The Imagination Muscle

From time to time, I get requests for writing advice. I’m not very big on offering writing advice because I truly believe there isn’t one way to do this business and what works for me won’t necessarily work for someone else. Instead, I’m a believer that practicing writing is the way to go (such as Stephen King’s quote about writing a million words and Malcom Gladwell’s 10,000 hours to master a skill).

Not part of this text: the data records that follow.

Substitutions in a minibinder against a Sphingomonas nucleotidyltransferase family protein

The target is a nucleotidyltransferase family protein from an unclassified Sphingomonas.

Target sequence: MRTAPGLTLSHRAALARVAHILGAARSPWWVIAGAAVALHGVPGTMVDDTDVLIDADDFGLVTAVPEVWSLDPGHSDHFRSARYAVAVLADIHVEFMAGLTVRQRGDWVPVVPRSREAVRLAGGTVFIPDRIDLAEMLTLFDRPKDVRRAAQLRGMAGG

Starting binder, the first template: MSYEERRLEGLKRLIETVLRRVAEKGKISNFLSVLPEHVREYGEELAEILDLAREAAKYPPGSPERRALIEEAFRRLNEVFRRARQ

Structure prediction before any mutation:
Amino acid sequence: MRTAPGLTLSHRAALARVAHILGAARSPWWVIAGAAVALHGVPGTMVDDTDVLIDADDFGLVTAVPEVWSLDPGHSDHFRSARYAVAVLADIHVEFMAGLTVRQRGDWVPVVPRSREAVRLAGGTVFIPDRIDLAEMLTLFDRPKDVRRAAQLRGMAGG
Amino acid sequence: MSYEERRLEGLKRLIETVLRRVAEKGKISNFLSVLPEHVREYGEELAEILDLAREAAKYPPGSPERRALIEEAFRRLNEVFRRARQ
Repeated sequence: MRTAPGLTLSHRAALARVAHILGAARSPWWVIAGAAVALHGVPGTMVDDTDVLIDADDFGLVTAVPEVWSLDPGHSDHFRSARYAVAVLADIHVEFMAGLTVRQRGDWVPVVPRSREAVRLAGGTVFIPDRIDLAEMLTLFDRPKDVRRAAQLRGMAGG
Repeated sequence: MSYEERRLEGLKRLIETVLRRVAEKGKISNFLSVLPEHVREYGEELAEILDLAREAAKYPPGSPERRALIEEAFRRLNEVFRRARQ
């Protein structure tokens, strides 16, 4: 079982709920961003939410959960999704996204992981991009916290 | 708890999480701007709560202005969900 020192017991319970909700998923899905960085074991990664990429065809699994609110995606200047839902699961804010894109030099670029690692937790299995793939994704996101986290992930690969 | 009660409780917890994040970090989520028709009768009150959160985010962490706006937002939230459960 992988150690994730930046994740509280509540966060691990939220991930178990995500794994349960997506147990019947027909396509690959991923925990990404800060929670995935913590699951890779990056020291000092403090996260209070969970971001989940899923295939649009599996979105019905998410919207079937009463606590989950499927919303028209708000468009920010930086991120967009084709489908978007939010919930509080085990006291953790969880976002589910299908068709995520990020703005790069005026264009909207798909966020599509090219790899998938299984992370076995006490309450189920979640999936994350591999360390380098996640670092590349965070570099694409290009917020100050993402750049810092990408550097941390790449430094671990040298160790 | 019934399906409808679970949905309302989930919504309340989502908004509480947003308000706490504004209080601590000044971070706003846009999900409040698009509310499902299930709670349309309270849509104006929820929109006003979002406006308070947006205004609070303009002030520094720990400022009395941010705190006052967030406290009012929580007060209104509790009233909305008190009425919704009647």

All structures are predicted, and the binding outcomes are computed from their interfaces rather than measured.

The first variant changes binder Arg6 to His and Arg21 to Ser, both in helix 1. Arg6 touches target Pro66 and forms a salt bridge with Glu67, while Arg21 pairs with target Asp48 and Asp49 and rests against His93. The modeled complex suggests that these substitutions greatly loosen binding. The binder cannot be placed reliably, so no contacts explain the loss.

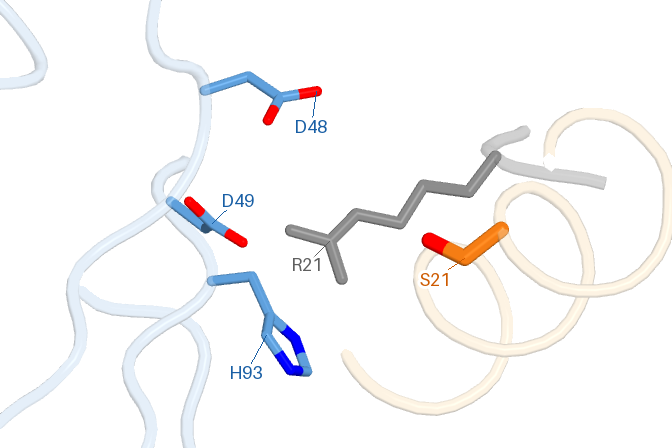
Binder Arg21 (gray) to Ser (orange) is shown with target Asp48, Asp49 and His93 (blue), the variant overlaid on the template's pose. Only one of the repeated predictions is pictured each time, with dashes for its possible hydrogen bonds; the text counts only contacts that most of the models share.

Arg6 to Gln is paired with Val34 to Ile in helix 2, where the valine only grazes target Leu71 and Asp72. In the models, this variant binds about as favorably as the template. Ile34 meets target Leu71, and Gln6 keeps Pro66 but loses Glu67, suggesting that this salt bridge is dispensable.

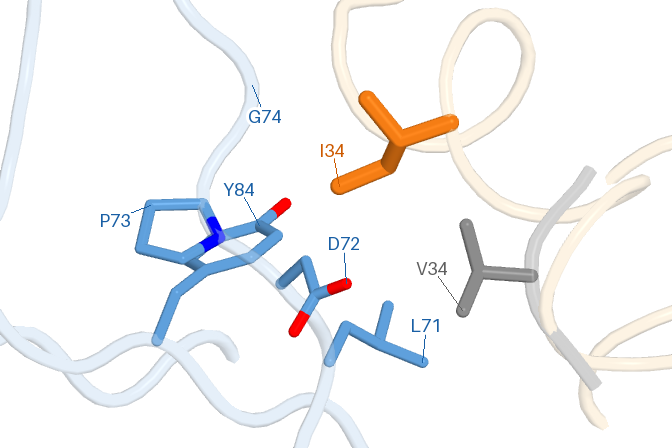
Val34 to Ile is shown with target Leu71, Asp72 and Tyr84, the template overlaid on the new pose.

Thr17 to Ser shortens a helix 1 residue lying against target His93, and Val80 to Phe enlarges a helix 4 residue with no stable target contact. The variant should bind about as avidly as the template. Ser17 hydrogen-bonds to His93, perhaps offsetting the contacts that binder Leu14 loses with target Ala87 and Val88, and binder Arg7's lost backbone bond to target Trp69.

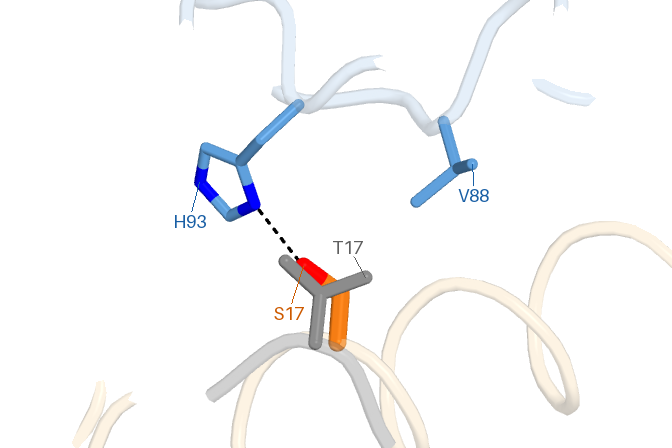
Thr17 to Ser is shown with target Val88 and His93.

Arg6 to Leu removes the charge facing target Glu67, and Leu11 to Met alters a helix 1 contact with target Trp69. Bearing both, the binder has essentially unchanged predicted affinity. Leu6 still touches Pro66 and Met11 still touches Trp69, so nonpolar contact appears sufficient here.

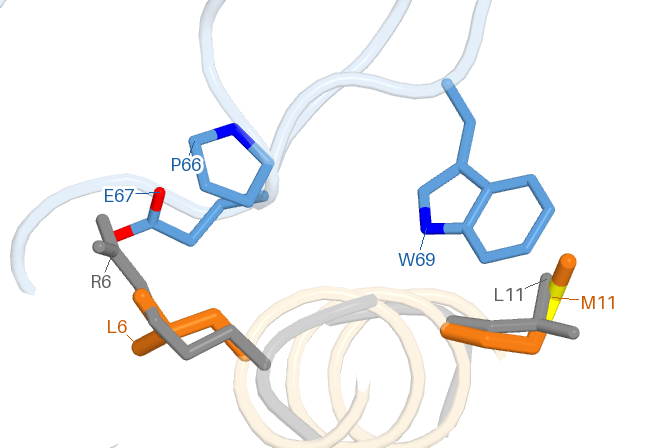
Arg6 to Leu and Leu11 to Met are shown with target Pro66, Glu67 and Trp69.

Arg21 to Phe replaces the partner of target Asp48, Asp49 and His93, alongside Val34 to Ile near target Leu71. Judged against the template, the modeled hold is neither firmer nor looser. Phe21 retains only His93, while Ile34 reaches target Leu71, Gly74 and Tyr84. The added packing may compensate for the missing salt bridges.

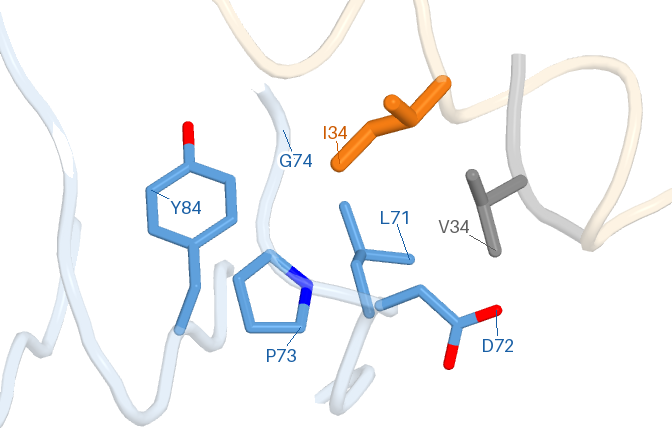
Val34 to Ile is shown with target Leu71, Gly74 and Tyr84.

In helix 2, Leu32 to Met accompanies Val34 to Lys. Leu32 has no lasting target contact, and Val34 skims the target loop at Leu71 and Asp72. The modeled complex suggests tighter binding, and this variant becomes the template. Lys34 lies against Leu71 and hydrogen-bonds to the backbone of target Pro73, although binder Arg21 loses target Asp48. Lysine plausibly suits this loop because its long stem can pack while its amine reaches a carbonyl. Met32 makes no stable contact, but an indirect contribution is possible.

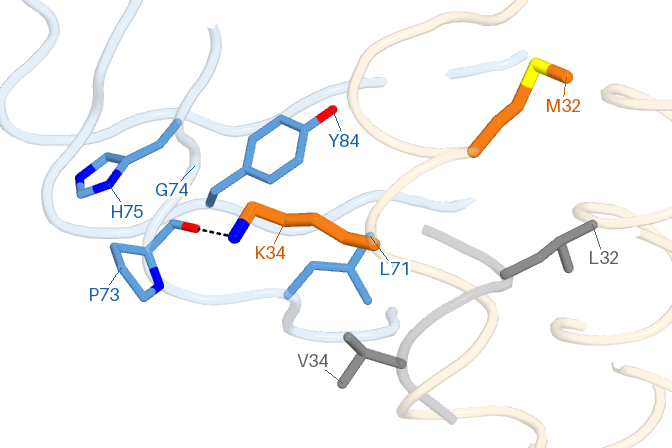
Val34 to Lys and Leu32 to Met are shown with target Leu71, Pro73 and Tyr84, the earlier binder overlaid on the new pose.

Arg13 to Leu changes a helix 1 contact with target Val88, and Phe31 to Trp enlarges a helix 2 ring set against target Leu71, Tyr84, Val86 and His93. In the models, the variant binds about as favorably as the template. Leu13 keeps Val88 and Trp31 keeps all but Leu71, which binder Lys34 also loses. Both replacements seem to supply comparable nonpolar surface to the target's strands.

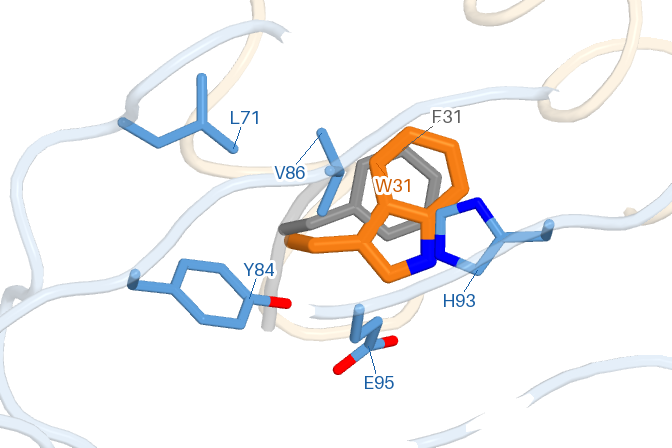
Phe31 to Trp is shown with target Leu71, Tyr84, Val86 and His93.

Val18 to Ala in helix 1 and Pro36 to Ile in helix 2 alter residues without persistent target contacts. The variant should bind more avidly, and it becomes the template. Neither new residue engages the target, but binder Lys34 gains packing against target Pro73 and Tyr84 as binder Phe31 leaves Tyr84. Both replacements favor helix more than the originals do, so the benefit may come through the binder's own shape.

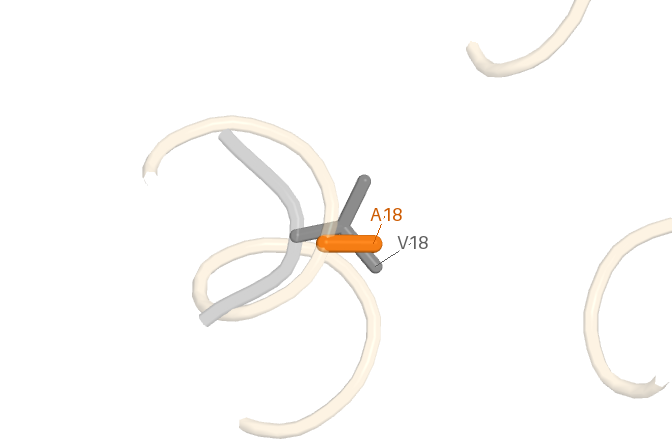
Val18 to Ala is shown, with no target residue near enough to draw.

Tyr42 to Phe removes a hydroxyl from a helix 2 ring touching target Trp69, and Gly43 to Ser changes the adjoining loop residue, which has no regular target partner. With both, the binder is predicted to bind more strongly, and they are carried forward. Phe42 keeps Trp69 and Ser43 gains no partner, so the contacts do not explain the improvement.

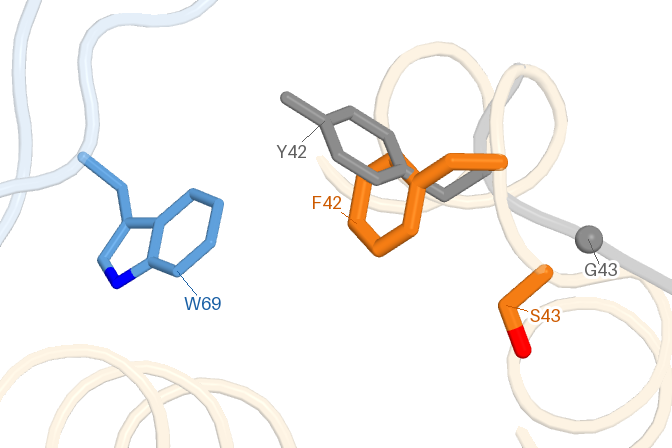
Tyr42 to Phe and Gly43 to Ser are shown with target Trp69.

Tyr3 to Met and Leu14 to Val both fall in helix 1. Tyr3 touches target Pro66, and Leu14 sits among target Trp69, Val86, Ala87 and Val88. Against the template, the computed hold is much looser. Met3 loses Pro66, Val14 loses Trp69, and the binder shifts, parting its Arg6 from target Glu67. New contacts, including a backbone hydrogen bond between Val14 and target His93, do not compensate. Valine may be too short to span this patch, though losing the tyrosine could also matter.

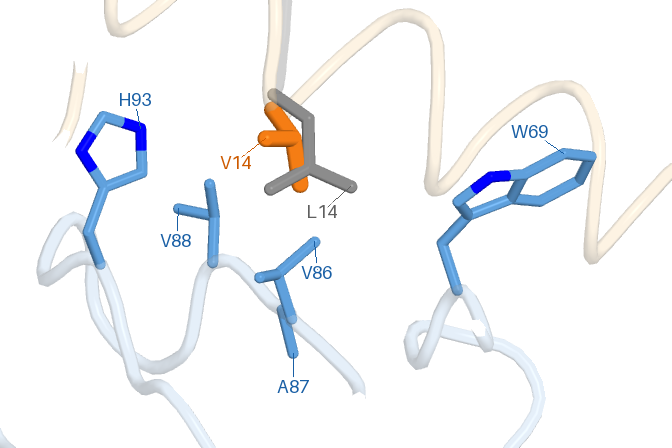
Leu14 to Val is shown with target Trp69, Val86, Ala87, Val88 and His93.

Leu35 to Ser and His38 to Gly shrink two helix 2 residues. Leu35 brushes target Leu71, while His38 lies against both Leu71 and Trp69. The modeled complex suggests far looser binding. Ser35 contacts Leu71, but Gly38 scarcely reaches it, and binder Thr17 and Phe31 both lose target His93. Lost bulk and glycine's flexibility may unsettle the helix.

Lately I have been reading James Altucher’s book Choose Yourself and he referenced something else from Stephen King’s memoir that jumped out at me as being profoundly true:

“Stephen King, in his book On Writing discusses an accident he once had that prevented him from writing for several weeks. When he started to write again he could feel the difference. He said how the words just weren’t connecting right. His writing muscle had atrophied. He needed to exercise it again in order to continue writing the nonstop, bestselling thrillers he’d been writing for thirty years.”

And…

“The idea muscle is no different than the writing muscle. It’s no different than your leg muscles, for that matter. If you don’t walk for two weeks, the muscles will atrophy.”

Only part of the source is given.